Il comunismo, nella sua inesausta ricerca del potere, è eterodiretto dai poteri forti e dalla grande finanza. Si comprende sempre meglio perché PIO XI lo definì come “intrinsecamente perverso”
Cartellone che annuncia un “festival dell’Unità”. Augusto Del Noce era stato buon profeta quando aveva previsto che il partito Comunista sarebbe diventato un “Partito Radicale di massa”; non casualmente inoltre aveva parlato dell’avvento di un “totalitarismo della dissoluzione” a seguito della rivoluzione antropologica del Sessantotto. I comunisti lavorano sempre come “utili idioti” per il grande capitale. In effetti almeno dalla fine degli anni Cinquanta, anche se in modo sfacciato ed esplicito solo dopo il Vaticano II (evento che mostrò con chiarezza assoluta, a tutti, che la Chiesa si era arresa al mondo e ne accoglieva le istanze rivoluzionarie) , la grande finanza anglo-sionista favorì una completa dissoluzione dei costumi nelle società occidentali, che trovò il suo apice nel Sessantotto e in tutto ciò che ne seguì. La cosiddetta “rivoluzione sessuale” fu tutt’altro che una spontanea evoluzione sociale, rappresentando piuttosto l’obiettivo di una guerra ibrida e cognitiva mirata contro i popoli cristiani e la Chiesa cattolica.

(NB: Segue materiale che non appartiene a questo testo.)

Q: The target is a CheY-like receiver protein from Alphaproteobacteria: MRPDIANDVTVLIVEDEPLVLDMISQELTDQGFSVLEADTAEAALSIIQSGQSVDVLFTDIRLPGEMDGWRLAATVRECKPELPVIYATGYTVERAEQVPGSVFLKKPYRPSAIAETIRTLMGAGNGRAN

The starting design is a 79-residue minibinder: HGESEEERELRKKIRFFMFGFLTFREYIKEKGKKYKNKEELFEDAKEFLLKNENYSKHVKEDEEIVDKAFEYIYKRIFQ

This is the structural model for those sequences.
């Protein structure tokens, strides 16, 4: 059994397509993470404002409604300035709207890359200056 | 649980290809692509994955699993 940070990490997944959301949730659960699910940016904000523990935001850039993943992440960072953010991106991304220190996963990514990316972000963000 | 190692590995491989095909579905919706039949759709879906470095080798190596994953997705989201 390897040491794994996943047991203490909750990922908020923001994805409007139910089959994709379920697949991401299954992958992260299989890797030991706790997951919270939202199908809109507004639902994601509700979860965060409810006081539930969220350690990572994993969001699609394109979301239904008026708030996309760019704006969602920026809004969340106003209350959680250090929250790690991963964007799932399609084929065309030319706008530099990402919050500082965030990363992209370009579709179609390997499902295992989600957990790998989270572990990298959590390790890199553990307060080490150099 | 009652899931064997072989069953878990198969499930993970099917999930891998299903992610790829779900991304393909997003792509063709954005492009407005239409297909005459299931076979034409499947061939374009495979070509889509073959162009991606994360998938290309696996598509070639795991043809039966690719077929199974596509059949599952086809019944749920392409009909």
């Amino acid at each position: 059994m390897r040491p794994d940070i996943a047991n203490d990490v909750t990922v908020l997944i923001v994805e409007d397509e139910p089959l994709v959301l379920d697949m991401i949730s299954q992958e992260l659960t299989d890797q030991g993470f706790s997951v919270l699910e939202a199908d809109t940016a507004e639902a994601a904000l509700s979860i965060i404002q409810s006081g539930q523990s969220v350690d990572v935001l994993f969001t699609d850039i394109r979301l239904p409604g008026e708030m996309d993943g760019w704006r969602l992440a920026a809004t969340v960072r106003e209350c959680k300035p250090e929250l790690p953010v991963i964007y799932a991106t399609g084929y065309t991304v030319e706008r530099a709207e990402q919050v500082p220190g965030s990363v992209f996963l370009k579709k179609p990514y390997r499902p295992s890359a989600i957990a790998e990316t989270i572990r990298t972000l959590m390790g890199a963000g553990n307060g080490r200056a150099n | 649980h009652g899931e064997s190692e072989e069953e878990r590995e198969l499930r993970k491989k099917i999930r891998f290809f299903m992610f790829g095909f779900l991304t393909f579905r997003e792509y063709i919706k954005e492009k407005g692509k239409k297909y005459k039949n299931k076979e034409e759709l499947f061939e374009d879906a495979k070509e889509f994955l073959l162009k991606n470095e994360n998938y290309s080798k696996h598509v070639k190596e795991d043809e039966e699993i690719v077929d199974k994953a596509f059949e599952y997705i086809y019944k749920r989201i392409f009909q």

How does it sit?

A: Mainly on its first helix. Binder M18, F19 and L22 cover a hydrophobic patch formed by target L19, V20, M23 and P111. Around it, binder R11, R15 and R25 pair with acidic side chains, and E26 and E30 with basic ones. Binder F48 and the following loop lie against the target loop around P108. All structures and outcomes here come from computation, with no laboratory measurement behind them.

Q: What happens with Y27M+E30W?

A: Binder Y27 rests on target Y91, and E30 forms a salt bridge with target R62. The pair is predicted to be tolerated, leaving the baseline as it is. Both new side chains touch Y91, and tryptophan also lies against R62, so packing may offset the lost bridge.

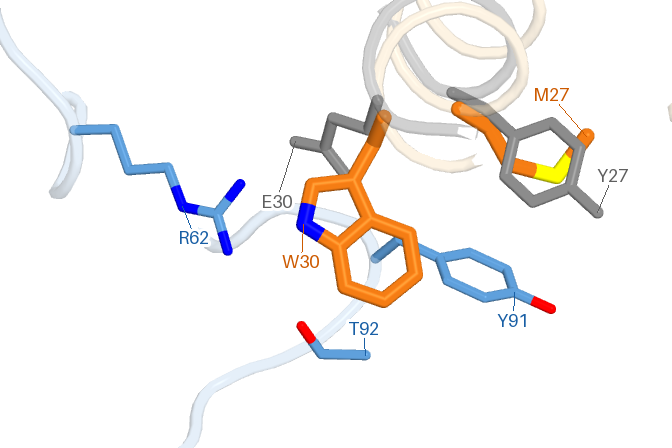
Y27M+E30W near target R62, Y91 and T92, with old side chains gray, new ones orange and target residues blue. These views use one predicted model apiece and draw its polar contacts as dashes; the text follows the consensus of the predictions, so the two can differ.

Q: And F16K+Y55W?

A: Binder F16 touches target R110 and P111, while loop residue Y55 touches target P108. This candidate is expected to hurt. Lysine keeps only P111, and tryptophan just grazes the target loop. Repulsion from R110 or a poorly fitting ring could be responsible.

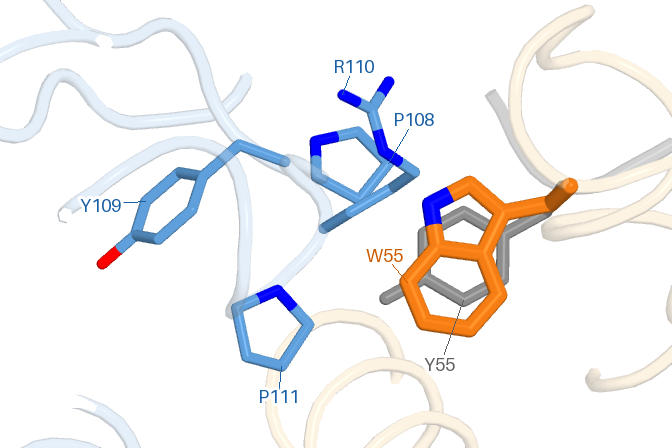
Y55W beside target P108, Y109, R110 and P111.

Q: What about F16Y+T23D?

Già dagli anni Venti e Trenta del secolo scorso i comunisti sia nei paesi dove avevano preso il controllo, sia nei paesi nei quali volevano realizzare una rivoluzione, usavano la strategia della “liberazione sessuale” come leva per corrompere e sedurre i popoli ancora legati ai valori cristiani tradizionali. Ovviamente la grande finanza favorì questa dissoluzione mossa anche dal suo neo-malthusianesimo. In un decennio si imposero così divorzio, contraccezione, pornografia, aborto e l’intero Occidente cristiano (o meglio, ciò che ne restava) crollò!

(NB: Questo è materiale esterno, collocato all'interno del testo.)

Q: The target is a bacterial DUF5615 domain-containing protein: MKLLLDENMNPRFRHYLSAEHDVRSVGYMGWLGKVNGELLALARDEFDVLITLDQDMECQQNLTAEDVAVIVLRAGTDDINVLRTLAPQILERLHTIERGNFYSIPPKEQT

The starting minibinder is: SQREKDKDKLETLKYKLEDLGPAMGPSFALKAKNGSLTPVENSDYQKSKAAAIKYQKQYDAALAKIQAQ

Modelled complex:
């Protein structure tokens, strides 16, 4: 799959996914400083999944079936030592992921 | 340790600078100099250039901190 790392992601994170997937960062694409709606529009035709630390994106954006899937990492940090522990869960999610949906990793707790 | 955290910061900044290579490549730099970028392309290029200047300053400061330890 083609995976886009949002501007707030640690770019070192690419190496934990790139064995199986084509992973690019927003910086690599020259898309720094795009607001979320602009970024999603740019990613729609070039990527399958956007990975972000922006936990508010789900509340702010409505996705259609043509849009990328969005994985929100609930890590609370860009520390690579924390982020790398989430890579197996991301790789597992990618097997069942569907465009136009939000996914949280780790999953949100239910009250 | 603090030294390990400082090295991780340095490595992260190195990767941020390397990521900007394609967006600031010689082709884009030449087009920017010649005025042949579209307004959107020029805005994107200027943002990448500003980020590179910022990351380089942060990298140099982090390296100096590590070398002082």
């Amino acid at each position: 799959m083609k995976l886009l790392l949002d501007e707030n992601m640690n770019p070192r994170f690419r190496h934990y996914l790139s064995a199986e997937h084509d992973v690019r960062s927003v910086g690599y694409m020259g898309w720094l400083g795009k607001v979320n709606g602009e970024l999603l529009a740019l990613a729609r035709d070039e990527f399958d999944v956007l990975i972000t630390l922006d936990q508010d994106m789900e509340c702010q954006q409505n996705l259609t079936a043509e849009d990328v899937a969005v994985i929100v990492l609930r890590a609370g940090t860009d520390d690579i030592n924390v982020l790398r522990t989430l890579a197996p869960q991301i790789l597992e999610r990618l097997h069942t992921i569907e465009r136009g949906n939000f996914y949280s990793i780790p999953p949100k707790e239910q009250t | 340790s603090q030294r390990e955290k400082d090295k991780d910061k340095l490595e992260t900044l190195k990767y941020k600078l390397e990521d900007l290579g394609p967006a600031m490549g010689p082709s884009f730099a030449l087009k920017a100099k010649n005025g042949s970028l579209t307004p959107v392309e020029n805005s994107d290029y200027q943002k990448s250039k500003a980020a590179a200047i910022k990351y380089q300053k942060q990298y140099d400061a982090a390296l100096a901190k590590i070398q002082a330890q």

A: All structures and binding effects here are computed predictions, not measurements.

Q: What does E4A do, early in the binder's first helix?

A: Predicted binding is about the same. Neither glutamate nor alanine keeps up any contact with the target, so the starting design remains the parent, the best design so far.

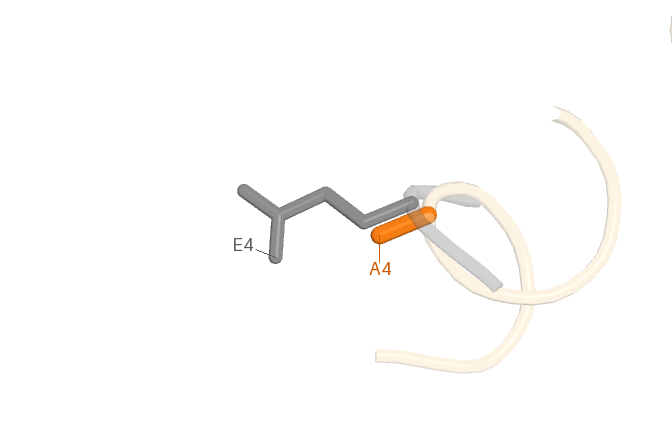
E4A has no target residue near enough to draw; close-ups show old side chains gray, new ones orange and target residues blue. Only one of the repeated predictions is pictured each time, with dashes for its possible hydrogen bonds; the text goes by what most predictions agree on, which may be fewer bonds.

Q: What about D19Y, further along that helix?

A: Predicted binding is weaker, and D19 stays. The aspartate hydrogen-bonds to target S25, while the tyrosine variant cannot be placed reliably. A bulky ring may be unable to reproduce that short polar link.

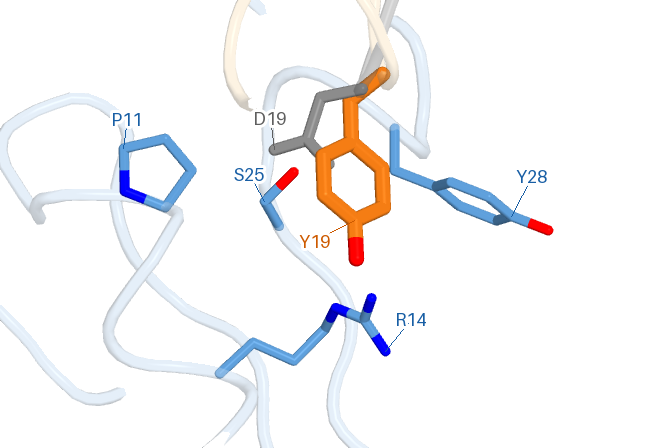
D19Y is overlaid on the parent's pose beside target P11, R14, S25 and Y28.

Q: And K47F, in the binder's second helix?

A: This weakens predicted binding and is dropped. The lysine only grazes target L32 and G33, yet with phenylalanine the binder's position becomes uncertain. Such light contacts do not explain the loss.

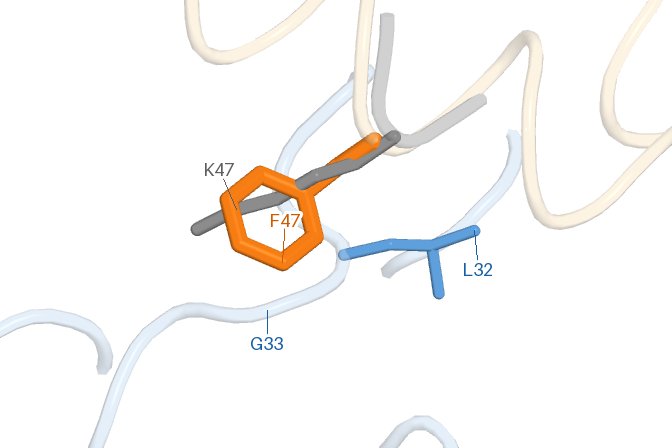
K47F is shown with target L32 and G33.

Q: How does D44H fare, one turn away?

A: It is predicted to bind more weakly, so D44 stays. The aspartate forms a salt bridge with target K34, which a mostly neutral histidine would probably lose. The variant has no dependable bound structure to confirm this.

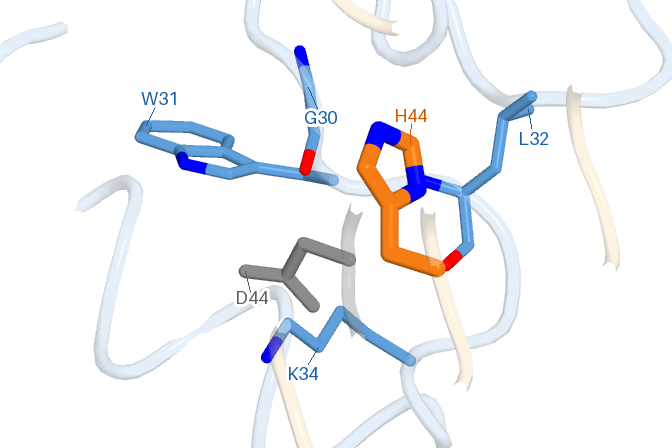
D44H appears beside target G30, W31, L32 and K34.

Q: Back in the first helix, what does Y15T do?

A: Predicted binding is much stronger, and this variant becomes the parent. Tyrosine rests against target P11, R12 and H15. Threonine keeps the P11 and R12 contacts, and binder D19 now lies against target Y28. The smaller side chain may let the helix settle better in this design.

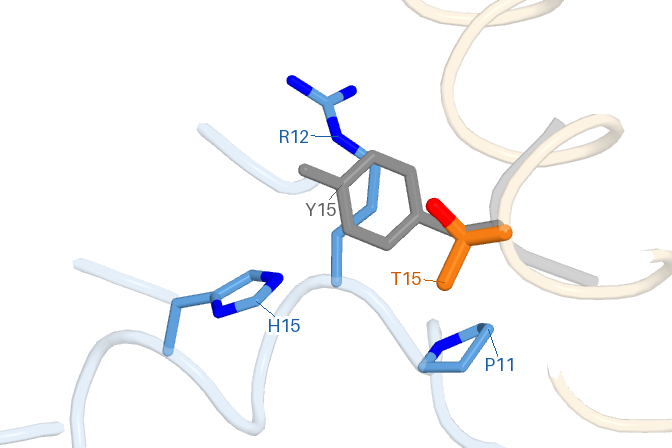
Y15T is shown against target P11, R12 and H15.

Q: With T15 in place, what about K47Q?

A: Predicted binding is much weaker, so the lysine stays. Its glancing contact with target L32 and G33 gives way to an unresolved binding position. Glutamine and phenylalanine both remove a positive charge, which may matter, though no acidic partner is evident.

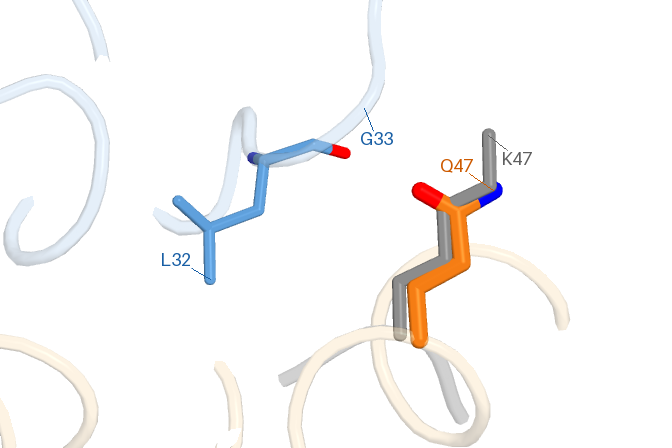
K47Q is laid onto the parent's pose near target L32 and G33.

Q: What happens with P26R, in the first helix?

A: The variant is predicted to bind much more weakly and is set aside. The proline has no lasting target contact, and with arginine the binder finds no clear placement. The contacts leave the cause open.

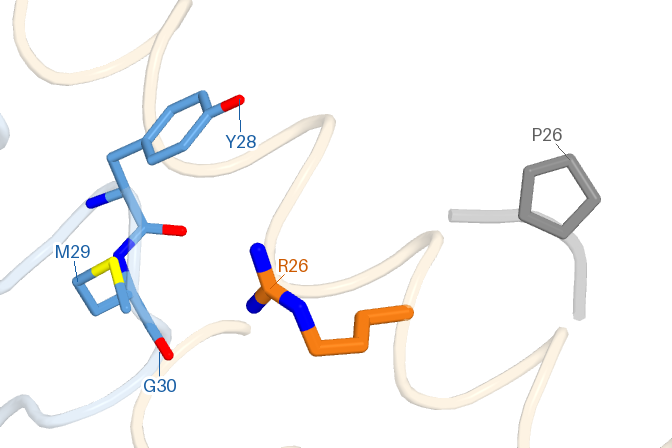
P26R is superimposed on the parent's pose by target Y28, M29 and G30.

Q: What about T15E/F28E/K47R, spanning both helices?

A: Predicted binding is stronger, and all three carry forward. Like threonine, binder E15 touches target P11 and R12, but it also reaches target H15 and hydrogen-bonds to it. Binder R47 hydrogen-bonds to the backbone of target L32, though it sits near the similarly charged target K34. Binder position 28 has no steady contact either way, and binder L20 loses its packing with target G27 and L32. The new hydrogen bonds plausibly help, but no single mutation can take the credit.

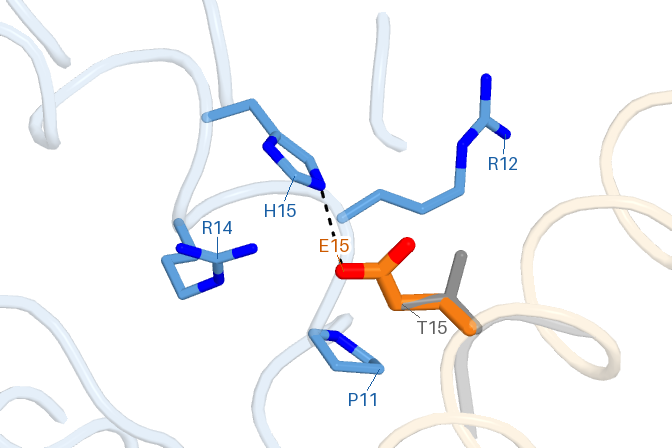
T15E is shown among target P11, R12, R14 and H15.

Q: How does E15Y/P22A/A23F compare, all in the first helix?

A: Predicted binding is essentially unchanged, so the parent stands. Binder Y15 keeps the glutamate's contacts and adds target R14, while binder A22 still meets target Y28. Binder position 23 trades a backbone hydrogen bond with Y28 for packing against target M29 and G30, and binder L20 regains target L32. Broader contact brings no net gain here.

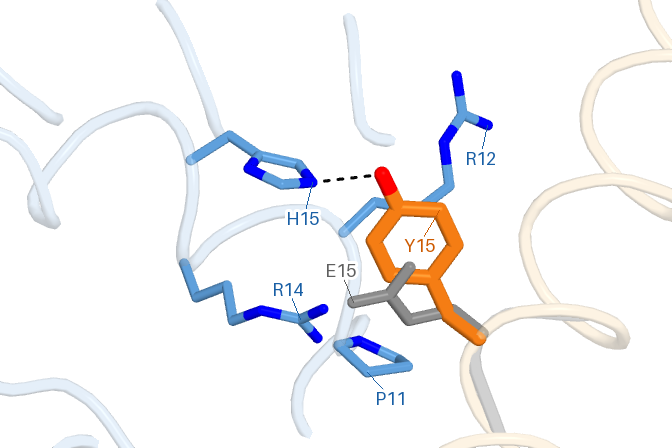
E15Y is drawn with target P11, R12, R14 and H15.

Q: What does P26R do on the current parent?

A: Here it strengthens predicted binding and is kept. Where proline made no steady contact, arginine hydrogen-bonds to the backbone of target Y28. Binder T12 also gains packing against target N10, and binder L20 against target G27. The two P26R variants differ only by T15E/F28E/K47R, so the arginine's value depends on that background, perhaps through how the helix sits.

Così oggi il comunismo, coerentemente con gli erronei principi che lo guidano, radicalizza continuamente le sue posizioni -è obbligato ad agire in tal modo- e infrange ogni limite etico e morale, giungendo a fare dell’ideologia LGBT il suo nuovo asse ideologico centrale; il fine è sempre lo stesso: atomizzare il corpo sociale e produrre un insieme di soggetti vuoti, soli, privi di cultura, da dominare totalmente. Ogni regime totalitario lascia la massima libertà sessuale possibile, proprio per assoggettare meglio a sé sudditi acefali e infelici che, potendo tutto, non possono più nulla, sepolti nell’accecante bagliore di un’esistenza “riempita” di diritti, ma completamente svuotata di senso.